2. That they do not apply to contracts made within the state between a citizen of the
state and a citizen of another state.
3. That they do not apply to contracts not made within the state: 2 Story on Const., sec. 1390 (3d edition), p. 281; Story on Confl.L., sec. 341, p. 573.
Chancellor Kent also says that the discharge under a state law is not effectual as against a citizen of another state who did not make himself a party of the proceedings under the law. 2 Kent Com. (9th ed), p. 503. All of the state courts, or nearly all, except the Supreme Court of Massachusetts, have adopted the same view of the subject, and that court has recently held that a certificate of discharge in insolvency is no bar to an action by a foreign corporation against the payee of a note, who endorsed it to the corporation in blank before its maturity, although the note itself was executed and made payable in that state by a citizen of the state. Repeated decisions have been made in that court, which seem to support the same doctrine. Savoye v. Marsh, 10 Met. 594; Braynard v. Marshall, 8 Pick. 196. But a majority of the court held, in Scribner v. Fisher, 2 Gray 43, that if the contract was to be performed in the state where the discharge was obtained, it was a good defense to an action on the contract, although the plaintiff was a citizen of another state and had not in any manner become a party to the proceedings. Irrespective of authority it would be difficult if not impossible to sanction that doctrine. Insolvent systems of every kind partake of the character of a judicial investigation. Parties whose rights are to be affected are entitled to be heard; and in order that they may enjoy that right they must first be notified. Common justice requires that no man shall be condemned in his person or property without notice and an opportunity to make his defense. Nations v. Johnson, 24 How. 203; Boswell's Lessee v. Otis, 9 How. 350; Oakley v. Aspinwall, 4 Comst. 514.

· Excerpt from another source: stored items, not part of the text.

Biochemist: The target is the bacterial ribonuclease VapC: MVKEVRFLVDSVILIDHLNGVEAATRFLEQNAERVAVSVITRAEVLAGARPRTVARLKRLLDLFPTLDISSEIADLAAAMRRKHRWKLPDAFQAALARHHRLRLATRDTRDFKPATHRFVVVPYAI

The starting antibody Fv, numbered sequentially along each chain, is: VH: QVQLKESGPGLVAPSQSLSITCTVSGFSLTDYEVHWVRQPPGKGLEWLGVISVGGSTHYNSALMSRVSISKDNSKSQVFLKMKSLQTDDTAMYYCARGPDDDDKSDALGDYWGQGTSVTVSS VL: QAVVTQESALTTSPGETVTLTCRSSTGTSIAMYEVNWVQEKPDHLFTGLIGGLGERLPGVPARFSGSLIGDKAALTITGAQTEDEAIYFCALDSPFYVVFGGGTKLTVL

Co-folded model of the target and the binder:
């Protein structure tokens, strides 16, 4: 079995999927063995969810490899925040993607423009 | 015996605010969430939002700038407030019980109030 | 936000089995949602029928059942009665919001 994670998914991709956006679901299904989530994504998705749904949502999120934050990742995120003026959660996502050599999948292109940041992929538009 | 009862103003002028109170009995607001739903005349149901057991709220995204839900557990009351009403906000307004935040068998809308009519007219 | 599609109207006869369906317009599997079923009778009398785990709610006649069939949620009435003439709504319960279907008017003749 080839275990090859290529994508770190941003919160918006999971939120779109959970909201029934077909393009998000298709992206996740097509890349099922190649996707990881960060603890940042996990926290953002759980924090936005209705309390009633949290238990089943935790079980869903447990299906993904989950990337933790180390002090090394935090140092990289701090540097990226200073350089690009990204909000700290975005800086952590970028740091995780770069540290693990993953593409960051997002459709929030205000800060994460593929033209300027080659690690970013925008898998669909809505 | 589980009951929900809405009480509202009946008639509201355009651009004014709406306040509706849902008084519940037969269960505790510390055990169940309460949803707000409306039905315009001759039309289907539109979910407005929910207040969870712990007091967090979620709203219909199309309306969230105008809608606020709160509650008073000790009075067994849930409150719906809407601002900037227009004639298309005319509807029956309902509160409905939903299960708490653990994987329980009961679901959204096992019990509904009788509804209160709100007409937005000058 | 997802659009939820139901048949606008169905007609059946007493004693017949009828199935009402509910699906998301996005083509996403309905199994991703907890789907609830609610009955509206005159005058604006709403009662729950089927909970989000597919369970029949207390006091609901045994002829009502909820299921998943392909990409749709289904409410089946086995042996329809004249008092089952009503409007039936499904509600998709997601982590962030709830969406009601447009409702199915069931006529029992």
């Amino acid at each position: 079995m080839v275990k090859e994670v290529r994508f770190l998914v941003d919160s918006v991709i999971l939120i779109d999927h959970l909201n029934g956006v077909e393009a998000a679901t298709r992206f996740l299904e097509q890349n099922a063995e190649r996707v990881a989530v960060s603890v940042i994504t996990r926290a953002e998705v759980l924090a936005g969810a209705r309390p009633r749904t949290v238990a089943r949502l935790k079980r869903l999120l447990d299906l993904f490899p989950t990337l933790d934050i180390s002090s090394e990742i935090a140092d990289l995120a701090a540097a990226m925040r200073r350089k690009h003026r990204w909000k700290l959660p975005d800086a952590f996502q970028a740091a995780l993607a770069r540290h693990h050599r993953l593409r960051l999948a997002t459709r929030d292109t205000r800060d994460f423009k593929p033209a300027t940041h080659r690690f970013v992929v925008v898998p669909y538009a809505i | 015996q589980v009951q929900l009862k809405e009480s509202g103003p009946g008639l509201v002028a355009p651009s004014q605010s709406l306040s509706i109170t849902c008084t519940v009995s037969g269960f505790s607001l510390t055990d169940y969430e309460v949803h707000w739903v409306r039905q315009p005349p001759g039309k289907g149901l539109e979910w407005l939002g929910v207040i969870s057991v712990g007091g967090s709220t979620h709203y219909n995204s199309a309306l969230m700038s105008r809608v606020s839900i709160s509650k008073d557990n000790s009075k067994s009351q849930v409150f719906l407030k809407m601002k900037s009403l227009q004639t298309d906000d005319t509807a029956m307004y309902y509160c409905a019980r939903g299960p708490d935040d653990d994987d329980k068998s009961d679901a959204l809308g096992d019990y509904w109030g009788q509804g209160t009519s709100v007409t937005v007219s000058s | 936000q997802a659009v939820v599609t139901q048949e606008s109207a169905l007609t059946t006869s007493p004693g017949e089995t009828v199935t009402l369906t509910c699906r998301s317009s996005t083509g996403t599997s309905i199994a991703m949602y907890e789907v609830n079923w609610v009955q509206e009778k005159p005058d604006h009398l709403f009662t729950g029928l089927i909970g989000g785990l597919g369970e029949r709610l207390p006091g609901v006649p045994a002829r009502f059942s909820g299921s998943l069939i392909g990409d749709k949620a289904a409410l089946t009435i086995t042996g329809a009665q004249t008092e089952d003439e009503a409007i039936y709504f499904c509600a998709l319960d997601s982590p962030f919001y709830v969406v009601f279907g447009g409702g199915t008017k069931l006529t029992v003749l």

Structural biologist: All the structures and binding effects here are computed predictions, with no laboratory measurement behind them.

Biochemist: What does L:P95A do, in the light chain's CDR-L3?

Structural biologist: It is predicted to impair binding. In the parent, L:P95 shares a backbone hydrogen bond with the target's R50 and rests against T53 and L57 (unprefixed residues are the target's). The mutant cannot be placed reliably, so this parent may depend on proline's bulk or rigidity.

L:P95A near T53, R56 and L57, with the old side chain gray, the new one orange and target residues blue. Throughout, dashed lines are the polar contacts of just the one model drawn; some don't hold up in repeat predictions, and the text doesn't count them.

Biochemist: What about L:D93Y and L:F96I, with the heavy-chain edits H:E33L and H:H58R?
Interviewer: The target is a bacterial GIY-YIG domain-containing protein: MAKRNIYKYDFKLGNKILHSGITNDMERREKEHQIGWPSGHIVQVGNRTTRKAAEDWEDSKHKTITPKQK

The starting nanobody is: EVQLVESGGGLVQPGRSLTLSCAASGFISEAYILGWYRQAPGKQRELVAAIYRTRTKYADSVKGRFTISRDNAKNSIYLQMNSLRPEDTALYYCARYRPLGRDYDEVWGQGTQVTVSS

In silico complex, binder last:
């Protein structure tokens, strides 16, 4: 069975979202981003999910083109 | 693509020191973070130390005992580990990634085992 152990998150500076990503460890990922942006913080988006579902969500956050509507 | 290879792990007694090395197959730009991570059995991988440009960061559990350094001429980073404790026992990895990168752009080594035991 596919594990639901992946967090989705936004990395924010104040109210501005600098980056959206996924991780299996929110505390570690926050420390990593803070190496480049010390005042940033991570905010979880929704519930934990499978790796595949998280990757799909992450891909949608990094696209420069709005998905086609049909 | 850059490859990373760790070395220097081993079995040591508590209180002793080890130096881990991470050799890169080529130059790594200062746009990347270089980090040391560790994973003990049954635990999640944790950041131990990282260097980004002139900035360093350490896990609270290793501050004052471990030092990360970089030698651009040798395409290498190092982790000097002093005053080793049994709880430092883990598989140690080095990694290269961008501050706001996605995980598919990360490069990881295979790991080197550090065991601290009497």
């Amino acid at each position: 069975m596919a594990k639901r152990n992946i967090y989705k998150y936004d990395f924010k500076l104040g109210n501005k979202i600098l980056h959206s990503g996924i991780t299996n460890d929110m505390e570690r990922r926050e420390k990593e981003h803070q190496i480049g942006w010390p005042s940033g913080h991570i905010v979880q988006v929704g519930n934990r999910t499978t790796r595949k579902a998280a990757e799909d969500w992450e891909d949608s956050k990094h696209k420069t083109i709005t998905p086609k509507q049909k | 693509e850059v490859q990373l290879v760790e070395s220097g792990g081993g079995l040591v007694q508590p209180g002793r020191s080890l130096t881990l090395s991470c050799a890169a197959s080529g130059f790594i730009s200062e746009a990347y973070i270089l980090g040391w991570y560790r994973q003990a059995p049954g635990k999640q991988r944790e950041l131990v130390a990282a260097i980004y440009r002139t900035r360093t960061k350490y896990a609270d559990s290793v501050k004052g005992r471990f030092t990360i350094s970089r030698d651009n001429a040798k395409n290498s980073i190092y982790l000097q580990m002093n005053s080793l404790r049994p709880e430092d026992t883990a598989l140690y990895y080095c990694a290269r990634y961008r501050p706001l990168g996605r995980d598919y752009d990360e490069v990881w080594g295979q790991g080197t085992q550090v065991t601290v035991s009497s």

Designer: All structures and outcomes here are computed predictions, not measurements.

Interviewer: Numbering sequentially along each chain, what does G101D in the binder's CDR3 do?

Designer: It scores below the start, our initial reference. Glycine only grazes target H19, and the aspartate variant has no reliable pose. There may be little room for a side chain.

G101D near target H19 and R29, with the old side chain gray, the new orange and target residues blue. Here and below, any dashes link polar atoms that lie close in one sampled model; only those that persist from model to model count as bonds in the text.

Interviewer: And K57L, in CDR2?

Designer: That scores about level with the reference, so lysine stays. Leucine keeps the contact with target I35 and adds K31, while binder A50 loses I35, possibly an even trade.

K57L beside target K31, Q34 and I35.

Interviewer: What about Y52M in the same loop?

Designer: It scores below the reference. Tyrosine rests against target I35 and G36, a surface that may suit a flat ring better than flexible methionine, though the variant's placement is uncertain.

Regarded merely in the light of principle, therefore, the rule is one which could hardly be defended, as it is quite evident that the courts of one state would have no power to require the citizens of other states to become parties to any such proceeding. Suydam v. Broadnax, 14
Pet. 75. But it is unnecessary to pursue the inquiry, as the decisions of this Court are directly the other way; and so are most of the decisions of the state courts. Donnelly v. Corbett, 3 Seld. 500; Poe v. Duck, 5 Md. 1; Anderson v. Wheeler, 25 Conn. 607; Felch v. Bugbee, 48 Me. 9; Demerrit v. Exchange Bank, 10 Law Rep. (N.S), 606; Woodhull v. Wagner, Bald.C.C. 300.
Insolvent laws of one state cannot discharge the contracts of citizens of other states, because they have no extraterritorial operation, and consequently the tribunal sitting under them, unless in cases where a citizen of such other state voluntarily becomes a party to the proceeding, has no jurisdiction in the case. Legal notice cannot be given, and consequently there can be no obligation to appear, and of course there can be no legal default. The judgment of the circuit court is therefore affirmed with costs.